**Exercise requirements:**
Filter this material down to the lines that contain the string "HigA", and return those lines.

**Records shown:**
========================
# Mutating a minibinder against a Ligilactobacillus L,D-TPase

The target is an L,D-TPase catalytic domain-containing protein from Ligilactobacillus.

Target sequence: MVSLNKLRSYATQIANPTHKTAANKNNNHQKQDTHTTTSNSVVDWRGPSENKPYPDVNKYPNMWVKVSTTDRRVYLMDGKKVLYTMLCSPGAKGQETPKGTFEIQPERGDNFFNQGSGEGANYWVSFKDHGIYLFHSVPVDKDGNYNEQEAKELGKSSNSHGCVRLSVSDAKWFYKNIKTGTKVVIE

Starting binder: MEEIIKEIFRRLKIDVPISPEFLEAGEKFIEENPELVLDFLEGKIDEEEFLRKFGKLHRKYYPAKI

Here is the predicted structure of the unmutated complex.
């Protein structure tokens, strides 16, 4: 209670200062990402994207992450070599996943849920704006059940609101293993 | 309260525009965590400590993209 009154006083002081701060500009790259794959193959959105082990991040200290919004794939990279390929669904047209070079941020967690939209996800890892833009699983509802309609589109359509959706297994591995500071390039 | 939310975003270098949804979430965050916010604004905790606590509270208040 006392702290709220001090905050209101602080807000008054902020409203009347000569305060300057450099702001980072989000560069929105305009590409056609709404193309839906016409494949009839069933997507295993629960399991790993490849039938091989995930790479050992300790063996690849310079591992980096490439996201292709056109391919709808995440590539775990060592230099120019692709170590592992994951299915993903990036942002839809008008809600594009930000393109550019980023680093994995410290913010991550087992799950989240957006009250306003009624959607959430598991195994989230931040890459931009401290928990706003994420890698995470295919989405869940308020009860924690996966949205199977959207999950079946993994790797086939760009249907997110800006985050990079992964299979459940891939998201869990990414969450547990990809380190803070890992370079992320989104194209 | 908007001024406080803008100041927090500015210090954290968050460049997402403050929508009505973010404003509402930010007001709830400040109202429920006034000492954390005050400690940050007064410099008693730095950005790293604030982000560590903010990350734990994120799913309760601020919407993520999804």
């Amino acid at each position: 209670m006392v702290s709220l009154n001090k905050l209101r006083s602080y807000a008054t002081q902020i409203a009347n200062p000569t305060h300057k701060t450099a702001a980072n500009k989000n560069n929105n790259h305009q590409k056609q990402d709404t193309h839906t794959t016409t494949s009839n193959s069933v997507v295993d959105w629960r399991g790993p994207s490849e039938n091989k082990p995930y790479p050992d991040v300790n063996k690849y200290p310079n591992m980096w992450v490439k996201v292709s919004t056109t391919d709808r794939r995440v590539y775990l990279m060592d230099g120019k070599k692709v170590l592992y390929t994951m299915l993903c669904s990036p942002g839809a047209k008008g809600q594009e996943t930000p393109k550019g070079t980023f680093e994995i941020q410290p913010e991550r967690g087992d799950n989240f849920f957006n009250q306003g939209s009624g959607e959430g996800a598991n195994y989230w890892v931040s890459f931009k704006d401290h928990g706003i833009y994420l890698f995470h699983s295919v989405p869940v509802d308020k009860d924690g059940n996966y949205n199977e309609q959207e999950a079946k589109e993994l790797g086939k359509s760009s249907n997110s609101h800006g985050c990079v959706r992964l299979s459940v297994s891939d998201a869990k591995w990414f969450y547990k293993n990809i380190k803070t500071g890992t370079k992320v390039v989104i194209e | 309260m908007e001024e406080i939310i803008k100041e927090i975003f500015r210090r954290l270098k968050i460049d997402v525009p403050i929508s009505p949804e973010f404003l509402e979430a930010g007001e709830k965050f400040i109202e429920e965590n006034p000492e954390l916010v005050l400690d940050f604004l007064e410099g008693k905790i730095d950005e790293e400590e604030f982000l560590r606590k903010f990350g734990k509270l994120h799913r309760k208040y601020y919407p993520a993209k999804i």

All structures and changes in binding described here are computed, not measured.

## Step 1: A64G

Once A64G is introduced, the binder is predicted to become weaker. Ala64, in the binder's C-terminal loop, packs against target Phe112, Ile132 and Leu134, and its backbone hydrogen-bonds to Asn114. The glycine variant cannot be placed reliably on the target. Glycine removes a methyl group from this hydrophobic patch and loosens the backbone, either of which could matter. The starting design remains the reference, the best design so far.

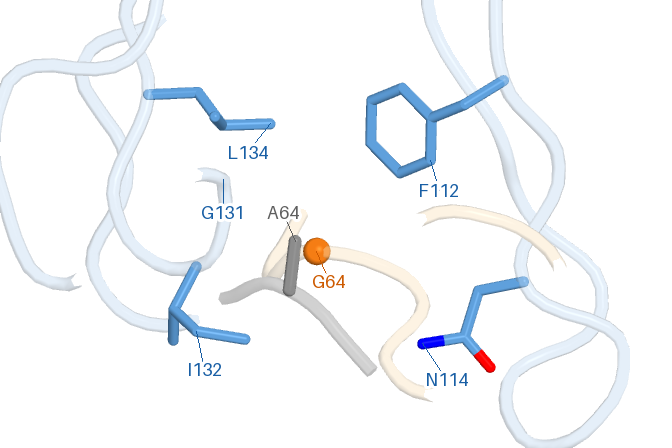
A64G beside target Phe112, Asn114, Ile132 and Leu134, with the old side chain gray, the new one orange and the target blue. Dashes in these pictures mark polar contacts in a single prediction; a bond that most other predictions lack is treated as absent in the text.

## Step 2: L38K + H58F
========================
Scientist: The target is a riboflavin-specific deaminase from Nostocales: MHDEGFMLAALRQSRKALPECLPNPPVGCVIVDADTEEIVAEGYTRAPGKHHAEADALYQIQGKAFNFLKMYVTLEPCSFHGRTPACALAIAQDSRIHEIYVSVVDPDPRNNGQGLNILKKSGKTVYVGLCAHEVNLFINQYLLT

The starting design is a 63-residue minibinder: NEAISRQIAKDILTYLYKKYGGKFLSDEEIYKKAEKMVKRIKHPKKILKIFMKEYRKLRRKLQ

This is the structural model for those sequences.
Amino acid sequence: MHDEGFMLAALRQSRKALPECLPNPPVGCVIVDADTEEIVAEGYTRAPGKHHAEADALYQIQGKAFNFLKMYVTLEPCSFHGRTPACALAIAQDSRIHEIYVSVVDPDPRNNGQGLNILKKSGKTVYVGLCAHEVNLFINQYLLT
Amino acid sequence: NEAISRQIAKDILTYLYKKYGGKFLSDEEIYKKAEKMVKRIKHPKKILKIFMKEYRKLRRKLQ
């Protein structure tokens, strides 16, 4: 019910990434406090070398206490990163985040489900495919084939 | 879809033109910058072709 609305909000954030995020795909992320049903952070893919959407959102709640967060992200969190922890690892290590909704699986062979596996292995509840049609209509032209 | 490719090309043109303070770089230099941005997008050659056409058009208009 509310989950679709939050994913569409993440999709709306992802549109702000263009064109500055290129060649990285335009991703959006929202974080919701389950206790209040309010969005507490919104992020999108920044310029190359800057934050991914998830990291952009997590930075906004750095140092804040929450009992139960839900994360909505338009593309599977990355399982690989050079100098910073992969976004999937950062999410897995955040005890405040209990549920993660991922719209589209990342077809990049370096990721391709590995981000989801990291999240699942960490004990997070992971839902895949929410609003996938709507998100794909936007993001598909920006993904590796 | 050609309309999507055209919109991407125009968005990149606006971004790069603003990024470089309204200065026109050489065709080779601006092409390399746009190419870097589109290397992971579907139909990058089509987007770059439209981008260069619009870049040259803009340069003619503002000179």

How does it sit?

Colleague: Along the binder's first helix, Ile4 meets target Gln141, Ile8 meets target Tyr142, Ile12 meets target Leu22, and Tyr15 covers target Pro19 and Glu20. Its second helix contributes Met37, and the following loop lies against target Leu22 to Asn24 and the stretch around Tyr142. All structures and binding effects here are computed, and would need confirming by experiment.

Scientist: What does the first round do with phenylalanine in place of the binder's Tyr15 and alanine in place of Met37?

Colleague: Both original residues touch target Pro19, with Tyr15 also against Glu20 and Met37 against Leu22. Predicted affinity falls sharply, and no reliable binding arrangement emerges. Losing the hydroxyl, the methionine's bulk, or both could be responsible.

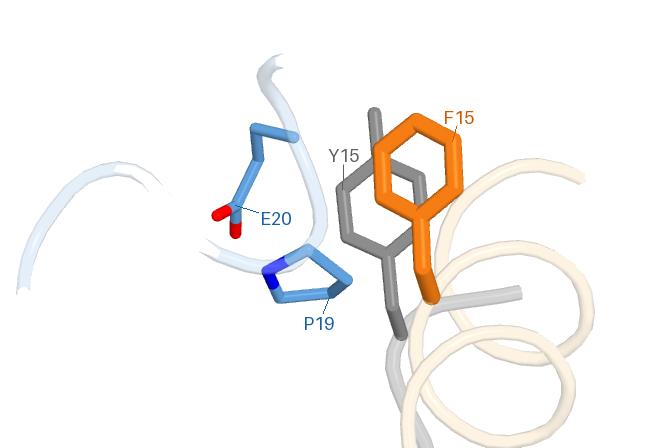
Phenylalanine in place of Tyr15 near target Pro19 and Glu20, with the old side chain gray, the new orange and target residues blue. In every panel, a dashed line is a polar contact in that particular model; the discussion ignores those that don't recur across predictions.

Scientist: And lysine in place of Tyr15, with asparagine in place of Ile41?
========================
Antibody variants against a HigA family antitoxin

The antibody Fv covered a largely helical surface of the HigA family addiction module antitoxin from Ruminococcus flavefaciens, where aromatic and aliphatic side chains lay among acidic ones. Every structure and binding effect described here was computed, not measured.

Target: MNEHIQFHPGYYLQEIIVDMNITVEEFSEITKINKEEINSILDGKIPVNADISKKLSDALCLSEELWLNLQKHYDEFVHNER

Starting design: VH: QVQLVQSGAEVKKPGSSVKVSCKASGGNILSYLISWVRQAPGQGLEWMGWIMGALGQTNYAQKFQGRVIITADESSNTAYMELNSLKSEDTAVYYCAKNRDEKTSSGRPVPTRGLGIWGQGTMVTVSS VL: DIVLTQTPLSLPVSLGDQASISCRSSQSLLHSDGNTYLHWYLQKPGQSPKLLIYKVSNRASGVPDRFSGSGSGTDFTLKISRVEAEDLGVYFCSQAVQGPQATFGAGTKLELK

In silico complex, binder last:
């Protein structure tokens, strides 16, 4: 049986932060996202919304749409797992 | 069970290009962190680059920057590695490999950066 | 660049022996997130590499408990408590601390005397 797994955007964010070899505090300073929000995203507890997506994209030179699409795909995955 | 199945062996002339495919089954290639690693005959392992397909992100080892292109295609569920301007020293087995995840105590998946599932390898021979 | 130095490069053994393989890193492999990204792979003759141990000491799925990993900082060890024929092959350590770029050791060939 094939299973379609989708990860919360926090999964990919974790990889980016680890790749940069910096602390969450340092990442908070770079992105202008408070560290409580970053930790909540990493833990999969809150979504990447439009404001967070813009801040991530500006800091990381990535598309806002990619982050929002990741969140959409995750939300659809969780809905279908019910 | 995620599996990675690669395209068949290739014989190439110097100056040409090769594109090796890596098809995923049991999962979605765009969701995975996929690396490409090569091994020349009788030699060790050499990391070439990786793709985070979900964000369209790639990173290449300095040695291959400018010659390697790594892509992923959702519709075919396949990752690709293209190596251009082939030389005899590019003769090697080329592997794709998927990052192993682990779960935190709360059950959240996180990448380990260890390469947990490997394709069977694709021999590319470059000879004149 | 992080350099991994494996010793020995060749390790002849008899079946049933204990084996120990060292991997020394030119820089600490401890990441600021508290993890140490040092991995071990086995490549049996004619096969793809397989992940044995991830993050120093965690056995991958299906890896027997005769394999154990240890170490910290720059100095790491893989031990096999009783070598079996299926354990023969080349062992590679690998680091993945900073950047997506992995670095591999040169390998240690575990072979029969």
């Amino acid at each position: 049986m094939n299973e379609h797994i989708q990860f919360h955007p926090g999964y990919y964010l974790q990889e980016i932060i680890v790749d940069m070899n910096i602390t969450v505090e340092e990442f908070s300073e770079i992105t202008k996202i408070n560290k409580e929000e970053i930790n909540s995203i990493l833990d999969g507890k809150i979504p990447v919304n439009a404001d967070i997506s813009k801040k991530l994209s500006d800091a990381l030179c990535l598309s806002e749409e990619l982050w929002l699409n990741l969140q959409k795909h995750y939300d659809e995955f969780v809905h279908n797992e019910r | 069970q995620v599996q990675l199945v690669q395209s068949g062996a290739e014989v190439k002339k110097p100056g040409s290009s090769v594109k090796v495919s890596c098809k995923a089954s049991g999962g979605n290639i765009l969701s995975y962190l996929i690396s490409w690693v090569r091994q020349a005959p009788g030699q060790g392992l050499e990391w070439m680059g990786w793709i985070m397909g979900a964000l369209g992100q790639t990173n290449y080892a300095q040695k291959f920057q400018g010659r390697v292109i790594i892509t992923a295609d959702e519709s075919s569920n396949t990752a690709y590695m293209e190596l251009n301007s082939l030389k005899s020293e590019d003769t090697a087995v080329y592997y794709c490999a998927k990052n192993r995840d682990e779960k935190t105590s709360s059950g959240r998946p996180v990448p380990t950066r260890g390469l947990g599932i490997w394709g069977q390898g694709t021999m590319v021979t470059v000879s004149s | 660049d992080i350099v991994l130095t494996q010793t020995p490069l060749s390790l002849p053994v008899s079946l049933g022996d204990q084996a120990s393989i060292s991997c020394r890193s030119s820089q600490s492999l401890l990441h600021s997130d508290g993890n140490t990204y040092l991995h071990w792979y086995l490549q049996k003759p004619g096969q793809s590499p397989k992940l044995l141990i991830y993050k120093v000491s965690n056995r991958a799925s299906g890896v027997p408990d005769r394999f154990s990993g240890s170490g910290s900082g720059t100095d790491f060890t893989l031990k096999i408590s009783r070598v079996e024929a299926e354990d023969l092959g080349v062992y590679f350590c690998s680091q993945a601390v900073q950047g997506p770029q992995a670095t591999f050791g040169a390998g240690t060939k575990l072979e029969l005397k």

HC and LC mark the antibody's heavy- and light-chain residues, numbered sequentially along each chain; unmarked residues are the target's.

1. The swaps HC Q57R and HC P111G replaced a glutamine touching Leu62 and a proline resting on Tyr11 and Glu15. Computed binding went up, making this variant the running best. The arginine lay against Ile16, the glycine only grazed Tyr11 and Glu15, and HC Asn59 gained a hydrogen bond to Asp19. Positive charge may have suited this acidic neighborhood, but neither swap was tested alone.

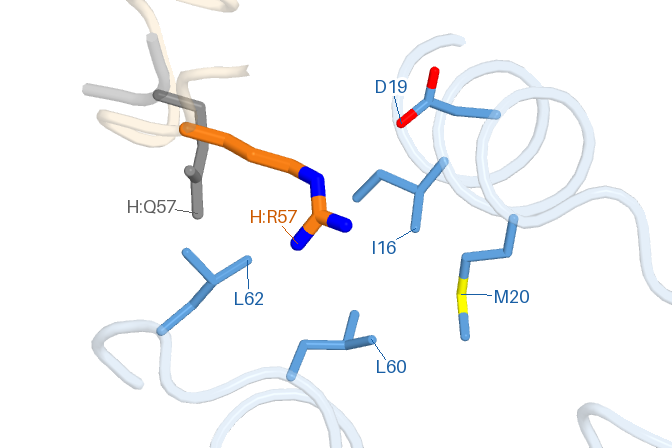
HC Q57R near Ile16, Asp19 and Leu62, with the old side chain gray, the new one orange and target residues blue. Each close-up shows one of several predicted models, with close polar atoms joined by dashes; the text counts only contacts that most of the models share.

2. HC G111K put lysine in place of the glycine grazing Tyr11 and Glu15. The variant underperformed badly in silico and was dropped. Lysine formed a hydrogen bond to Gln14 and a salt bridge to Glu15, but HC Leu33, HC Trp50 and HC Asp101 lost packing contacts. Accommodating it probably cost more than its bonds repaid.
========================
**Written reply:**
Antibody variants against a HigA family antitoxin
The antibody Fv covered a largely helical surface of the HigA family addiction module antitoxin from Ruminococcus flavefaciens, where aromatic and aliphatic side chains lay among acidic ones. Every structure and binding effect described here was computed, not measured.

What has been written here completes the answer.